PETALING JAYA: The decarbonisation of Malaysia’s industrial parks is expected to bring positive implications for both domestic and foreign investments, with spillover effects across the broader economy, including job creation and the growth of green industries.
As efforts to reduce carbon emissions intensify, Malaysia is aligning with global sustainability trends, positioning itself as a hub for environmentally-responsible industrial development.
To note, UEM Lestra Bhd (UEM Lestra), a wholly-owned subsidiary and the green industry arm of UEM Group Bhd (UEM Group), has allocated RM1.5bil – which it aims to deploy in the next 24 months – to invest in decarbonising Malaysia’s industrial parks.
In a recent announcement, UEM Group managing director and UEM Lestra chairman Datuk Amran Hafiz Affifudin said such a move was part of the company’s agenda to spur domestic investment, which will lead to job creation and attract foreign investment to Malaysia.
“Our commitment to investing in sustainable infrastructure underscores our belief that green development is not merely an option, but a necessity to advance Malaysia and ensure future economic resilience.
“We are taking bold steps to create a robust framework for a sustainable future, harnessing innovative technologies and practices that prioritise environmental stewardship while simultaneously enhancing the operational efficiency of businesses within these parks,” he said.
An attraction for foreign investors Economists and industry experts concurred and emphasised that decarbonising industrial parks could enhance Malaysia’s attractiveness as an investment destination.
UCSI University Malaysia associate prof of finance Liew Chee Yoong noted that “by reducing carbon emissions, industrial parks can align with global sustainability trends, meeting the growing demand for environmentally-responsible investment opportunities.”
This alignment, he added, is particularly appealing to investors who prioritise environmental, social, and governance (ESG) criteria, as it minimises regulatory risks and could potentially attract more capital into the country.
He said foreign investors, particularly those from regions with stringent environmental regulations, are also likely to find Malaysia’s decarbonisation efforts beneficial.
Similarly, economist Geoffrey Williams believes that to attract foreign direct investments from Europe and United States companies in particular, Malaysia has to offer low-carbon solutions because of pressure from environmental regulations overseas.
He advocates for a careful assessment of the broader economic implications of integrating renewable energy and advanced energy management systems into these parks.
He pointed out that UEM Lestra’s RM1.5bil investment plan should aim to showcase tangible benefits that exceed those of traditional technologies.
Williams said in order for domestic investment to thrive, decarbonisation should also focus on improving operational efficiencies and reducing electricity and utility costs.
For foreign investors, he suggested that the relevance of decarbonisation is tied to both local cost efficiencies and global regulatory considerations.
“For example, foreign companies with high carbon emissions in their home countries can reduce their overall carbon footprint by shifting some operations to cleaner industrial parks in Malaysia,” he noted.

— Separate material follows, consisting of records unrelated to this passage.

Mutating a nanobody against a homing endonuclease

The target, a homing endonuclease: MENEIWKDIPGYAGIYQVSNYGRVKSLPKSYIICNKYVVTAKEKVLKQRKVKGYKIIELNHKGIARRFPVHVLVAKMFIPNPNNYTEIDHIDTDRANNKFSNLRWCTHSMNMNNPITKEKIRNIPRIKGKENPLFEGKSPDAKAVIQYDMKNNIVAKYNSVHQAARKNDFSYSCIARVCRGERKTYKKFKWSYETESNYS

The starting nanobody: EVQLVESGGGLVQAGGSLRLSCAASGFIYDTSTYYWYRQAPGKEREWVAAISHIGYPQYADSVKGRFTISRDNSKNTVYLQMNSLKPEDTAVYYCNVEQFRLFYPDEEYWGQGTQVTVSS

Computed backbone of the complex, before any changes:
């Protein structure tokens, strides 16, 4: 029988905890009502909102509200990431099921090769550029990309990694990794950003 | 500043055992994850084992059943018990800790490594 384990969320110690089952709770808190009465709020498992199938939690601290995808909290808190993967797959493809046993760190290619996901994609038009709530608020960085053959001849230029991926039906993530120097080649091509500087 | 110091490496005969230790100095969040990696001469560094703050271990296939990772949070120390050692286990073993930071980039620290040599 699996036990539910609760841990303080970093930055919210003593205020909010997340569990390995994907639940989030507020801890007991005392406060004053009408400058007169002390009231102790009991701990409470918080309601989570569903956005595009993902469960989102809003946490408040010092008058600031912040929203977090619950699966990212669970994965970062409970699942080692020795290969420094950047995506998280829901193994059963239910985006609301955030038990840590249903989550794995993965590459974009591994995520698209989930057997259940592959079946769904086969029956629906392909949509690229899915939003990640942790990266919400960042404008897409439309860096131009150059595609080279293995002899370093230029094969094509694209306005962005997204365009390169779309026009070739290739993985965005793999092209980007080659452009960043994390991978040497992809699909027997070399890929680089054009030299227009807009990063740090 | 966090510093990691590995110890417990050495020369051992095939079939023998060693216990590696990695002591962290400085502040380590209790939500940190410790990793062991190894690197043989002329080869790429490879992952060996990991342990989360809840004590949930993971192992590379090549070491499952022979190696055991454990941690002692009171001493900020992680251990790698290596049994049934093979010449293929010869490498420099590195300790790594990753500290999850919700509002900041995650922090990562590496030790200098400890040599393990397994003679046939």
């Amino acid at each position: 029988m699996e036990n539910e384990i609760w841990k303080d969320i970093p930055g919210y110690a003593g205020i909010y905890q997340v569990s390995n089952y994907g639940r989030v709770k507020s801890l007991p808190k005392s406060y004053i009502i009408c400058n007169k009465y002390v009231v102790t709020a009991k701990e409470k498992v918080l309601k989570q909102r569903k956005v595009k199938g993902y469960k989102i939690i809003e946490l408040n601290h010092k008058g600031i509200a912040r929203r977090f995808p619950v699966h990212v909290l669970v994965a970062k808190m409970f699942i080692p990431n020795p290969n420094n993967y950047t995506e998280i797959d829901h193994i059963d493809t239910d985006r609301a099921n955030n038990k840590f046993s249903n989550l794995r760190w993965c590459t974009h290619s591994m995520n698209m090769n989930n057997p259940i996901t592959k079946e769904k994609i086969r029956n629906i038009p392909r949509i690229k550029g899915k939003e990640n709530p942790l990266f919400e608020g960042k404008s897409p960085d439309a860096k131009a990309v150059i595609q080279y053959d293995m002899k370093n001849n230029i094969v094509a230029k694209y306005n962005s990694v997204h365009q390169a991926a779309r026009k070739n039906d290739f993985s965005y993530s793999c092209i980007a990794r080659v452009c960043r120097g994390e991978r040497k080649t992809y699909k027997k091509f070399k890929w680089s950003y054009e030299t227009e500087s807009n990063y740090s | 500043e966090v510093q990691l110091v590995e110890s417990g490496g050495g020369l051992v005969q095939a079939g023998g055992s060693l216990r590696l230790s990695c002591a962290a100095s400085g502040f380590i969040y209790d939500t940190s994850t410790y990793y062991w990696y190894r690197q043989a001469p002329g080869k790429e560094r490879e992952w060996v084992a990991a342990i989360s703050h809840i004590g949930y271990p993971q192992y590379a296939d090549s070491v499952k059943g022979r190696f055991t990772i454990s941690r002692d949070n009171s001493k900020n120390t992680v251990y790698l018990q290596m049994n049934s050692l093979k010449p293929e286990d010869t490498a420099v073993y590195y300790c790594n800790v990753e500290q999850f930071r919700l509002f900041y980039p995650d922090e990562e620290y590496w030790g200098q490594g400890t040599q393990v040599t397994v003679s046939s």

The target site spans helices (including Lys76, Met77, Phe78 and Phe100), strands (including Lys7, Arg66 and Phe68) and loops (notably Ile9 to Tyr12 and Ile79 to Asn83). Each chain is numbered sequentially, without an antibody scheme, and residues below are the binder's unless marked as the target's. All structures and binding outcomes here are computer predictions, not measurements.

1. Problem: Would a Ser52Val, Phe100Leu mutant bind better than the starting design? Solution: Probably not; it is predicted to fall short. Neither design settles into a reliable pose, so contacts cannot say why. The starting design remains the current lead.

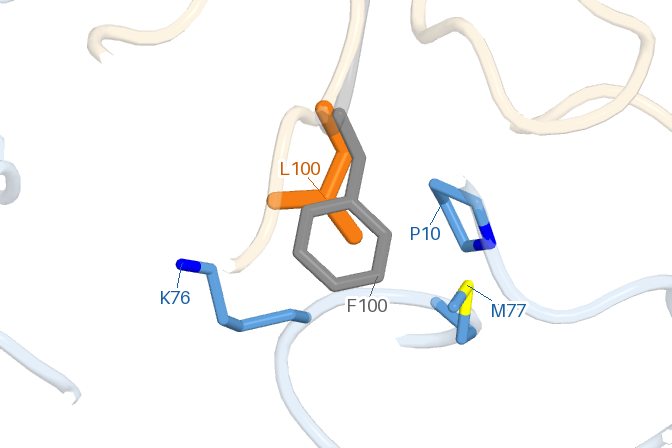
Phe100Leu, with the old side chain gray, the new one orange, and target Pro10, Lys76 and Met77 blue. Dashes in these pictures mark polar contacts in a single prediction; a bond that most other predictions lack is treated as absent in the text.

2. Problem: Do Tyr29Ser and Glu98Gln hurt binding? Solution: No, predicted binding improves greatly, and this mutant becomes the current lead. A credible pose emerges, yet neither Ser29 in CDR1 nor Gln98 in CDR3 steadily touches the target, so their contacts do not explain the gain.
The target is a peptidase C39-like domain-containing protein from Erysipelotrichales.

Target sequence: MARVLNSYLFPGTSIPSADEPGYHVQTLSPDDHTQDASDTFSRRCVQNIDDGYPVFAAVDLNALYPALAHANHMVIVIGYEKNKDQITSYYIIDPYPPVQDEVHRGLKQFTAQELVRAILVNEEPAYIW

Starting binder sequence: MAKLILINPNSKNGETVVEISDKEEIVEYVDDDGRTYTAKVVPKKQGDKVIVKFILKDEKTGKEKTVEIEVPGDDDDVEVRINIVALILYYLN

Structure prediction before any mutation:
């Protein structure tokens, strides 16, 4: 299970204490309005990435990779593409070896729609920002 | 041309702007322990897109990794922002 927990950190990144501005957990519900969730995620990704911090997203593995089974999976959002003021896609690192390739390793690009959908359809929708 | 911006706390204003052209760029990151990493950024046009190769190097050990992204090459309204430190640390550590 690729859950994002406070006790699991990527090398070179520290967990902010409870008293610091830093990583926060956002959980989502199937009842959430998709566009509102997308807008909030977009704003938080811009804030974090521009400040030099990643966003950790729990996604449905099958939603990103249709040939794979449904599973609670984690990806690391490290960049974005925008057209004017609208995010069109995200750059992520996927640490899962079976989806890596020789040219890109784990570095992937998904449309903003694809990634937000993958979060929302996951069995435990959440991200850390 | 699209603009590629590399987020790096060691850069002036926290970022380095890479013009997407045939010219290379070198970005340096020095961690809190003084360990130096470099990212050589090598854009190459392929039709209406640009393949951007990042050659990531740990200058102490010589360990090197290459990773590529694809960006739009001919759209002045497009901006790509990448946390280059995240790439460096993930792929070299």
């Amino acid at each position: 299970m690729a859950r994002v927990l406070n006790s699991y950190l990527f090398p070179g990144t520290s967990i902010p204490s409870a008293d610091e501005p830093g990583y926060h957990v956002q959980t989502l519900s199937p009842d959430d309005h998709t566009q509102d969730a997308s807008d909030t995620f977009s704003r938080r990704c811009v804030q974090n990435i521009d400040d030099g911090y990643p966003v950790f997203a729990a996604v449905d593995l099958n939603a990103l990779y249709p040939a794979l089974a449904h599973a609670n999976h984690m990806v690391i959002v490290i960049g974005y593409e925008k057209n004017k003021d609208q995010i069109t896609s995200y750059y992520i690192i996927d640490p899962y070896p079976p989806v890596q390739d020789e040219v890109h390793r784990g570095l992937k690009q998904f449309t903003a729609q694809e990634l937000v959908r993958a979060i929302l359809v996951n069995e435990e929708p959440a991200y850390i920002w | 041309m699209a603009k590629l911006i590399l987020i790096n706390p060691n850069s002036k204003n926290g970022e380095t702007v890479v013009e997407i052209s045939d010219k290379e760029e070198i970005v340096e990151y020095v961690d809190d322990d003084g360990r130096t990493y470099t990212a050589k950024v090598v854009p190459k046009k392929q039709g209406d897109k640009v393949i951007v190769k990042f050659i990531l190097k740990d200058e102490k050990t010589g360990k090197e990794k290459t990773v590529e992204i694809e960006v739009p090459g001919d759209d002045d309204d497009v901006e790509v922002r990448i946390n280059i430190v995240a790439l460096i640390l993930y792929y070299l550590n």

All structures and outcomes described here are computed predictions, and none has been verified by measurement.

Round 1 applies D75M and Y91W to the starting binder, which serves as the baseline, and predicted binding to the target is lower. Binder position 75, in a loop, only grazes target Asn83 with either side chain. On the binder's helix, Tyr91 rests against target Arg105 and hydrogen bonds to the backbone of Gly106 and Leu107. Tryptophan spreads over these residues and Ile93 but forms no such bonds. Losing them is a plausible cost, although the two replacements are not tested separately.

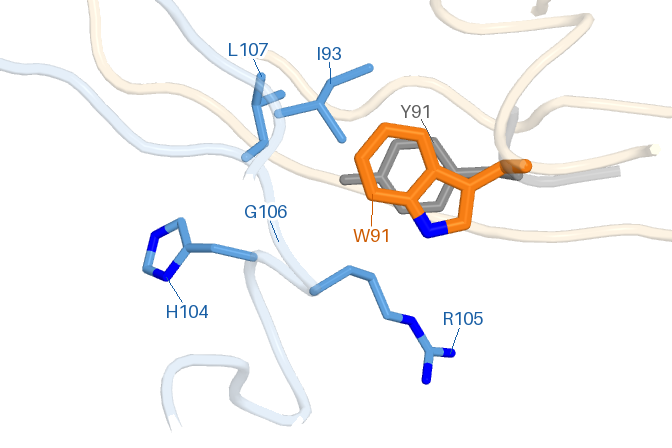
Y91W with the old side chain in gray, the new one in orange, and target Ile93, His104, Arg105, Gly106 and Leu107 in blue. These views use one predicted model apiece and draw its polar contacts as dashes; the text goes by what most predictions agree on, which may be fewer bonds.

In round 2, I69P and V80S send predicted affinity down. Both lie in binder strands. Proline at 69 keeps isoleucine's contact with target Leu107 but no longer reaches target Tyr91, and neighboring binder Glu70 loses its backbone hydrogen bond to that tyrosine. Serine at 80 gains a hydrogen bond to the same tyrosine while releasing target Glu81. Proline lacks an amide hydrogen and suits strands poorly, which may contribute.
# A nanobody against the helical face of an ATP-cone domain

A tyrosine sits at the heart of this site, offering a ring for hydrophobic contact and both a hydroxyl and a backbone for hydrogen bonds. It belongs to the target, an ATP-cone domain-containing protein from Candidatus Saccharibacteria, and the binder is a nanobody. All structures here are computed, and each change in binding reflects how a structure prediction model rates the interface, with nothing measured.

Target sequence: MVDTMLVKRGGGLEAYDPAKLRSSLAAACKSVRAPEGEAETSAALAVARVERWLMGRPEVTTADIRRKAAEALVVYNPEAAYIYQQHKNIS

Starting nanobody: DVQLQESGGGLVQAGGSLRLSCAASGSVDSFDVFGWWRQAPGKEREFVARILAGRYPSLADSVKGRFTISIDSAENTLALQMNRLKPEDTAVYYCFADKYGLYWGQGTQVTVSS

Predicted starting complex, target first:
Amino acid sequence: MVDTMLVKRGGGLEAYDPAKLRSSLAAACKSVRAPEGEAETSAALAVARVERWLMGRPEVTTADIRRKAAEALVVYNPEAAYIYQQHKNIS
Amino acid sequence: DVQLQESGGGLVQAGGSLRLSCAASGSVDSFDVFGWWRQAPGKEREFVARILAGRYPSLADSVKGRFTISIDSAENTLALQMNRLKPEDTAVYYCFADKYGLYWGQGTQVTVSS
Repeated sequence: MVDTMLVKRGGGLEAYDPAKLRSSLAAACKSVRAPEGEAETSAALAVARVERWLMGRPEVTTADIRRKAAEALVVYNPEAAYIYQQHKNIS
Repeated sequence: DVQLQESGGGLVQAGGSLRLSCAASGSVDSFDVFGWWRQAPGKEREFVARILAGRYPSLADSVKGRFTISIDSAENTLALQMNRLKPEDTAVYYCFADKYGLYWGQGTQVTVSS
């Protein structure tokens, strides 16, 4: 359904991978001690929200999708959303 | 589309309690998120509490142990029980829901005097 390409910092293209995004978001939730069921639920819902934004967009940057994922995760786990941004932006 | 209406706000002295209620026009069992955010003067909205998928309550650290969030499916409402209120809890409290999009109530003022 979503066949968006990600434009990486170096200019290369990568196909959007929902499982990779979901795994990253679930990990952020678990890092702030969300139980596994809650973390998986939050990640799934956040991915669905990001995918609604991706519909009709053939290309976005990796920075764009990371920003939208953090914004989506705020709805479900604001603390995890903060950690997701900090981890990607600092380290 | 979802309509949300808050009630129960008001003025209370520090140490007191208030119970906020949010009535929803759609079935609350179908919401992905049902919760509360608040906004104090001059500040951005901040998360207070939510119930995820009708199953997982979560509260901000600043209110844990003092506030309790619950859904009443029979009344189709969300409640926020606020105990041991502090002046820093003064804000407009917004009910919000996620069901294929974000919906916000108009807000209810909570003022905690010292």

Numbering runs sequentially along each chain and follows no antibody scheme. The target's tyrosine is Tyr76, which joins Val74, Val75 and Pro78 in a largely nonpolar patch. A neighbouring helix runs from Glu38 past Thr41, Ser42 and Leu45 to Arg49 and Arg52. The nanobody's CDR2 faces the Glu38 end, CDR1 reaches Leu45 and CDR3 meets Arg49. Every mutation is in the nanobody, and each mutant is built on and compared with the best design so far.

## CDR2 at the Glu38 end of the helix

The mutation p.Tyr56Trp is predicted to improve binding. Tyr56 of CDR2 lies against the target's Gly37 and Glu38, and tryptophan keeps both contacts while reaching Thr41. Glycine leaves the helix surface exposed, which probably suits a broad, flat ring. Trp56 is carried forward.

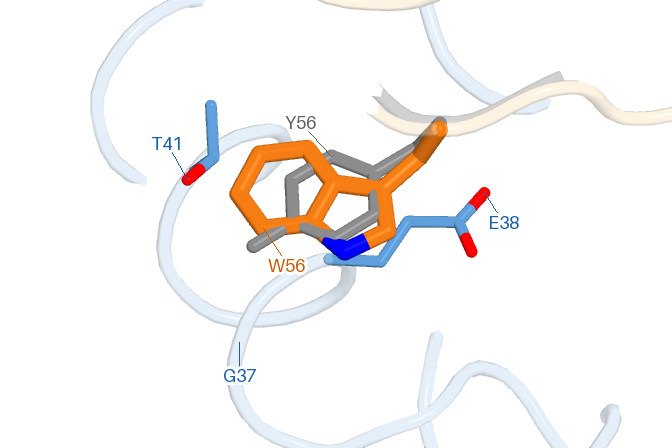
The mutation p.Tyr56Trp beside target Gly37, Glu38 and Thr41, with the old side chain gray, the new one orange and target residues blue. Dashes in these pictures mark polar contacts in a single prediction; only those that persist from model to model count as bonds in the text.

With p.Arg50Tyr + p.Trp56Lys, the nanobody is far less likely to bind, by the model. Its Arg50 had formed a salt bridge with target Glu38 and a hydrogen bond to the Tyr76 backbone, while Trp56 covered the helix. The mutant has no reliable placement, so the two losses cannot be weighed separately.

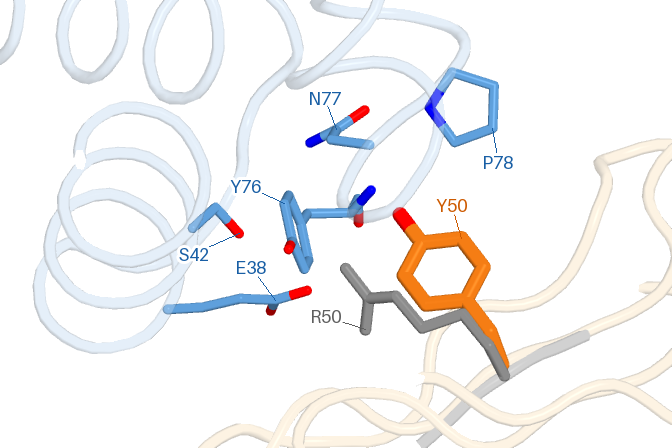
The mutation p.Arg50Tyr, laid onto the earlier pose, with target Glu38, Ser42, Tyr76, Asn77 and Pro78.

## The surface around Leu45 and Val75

HSBC ESG research global head and climate change centre of excellence head Wai-Shin Chan highlighted that bringing lower carbon options closer to hand and making them both more readily available and more affordable will be beneficial to the businesses within industrial parks.
He further emphasised that these efforts contribute to Malaysia’s broader goal of halving emissions, though more work remains to be done across the economy to accelerate the pace of decarbonisation.
Driving economic growth In addition, Liew believes that sustainable infrastructure is critical in positioning Malaysia’s industrial parks as competitive hubs globally.
“By incorporating sustainable practices such as green buildings, efficient waste management, and water conservation systems, these parks can lower operational costs and increase efficiency,” Liew said.
He added that the integration of renewable energy could drive economic growth by reducing dependence on fossil fuels and fostering job creation in green industries, such as solar energy, wind power, and energy storage.
“Furthermore, it contributes to Malaysia’s overall transition to a low-carbon economy by promoting energy efficiency and reducing greenhouse gas emissions, which can lead to increased foreign investment in green technologies and infrastructure.”
Liew sees decarbonisation as a pathway to increasing Malaysia’s attractiveness to multinational corporations seeking long-term, sustainable operations.
“The integration of advanced technologies within this infrastructure enhances resilience and adaptability, making Malaysia’s industrial parks more appealing to global players,” he noted.
This sentiment was echoed by Amran, who said: “By prioritising decarbonisation, we aim to transform our industrial landscape into one that generates new economic opportunities, fosters green industries, and attracts more domestic and foreign investment.
“As I’ve mentioned before, investors are hungry for zero- emission operations.
“As Malaysia continues to attract significant FDI, initiatives such as the decarbonisation of industrial parks are expected to boost local economy, drive sustainable growth and position Malaysia as a key global player.
“Our aim is to develop an integrated ecosystem where sustainability is seamlessly interwoven into the core of our industrial operations, thereby enhancing value creation, improving Malaysia’s competitive edge and future-proofing them against a rapidly evolving economic landscape.”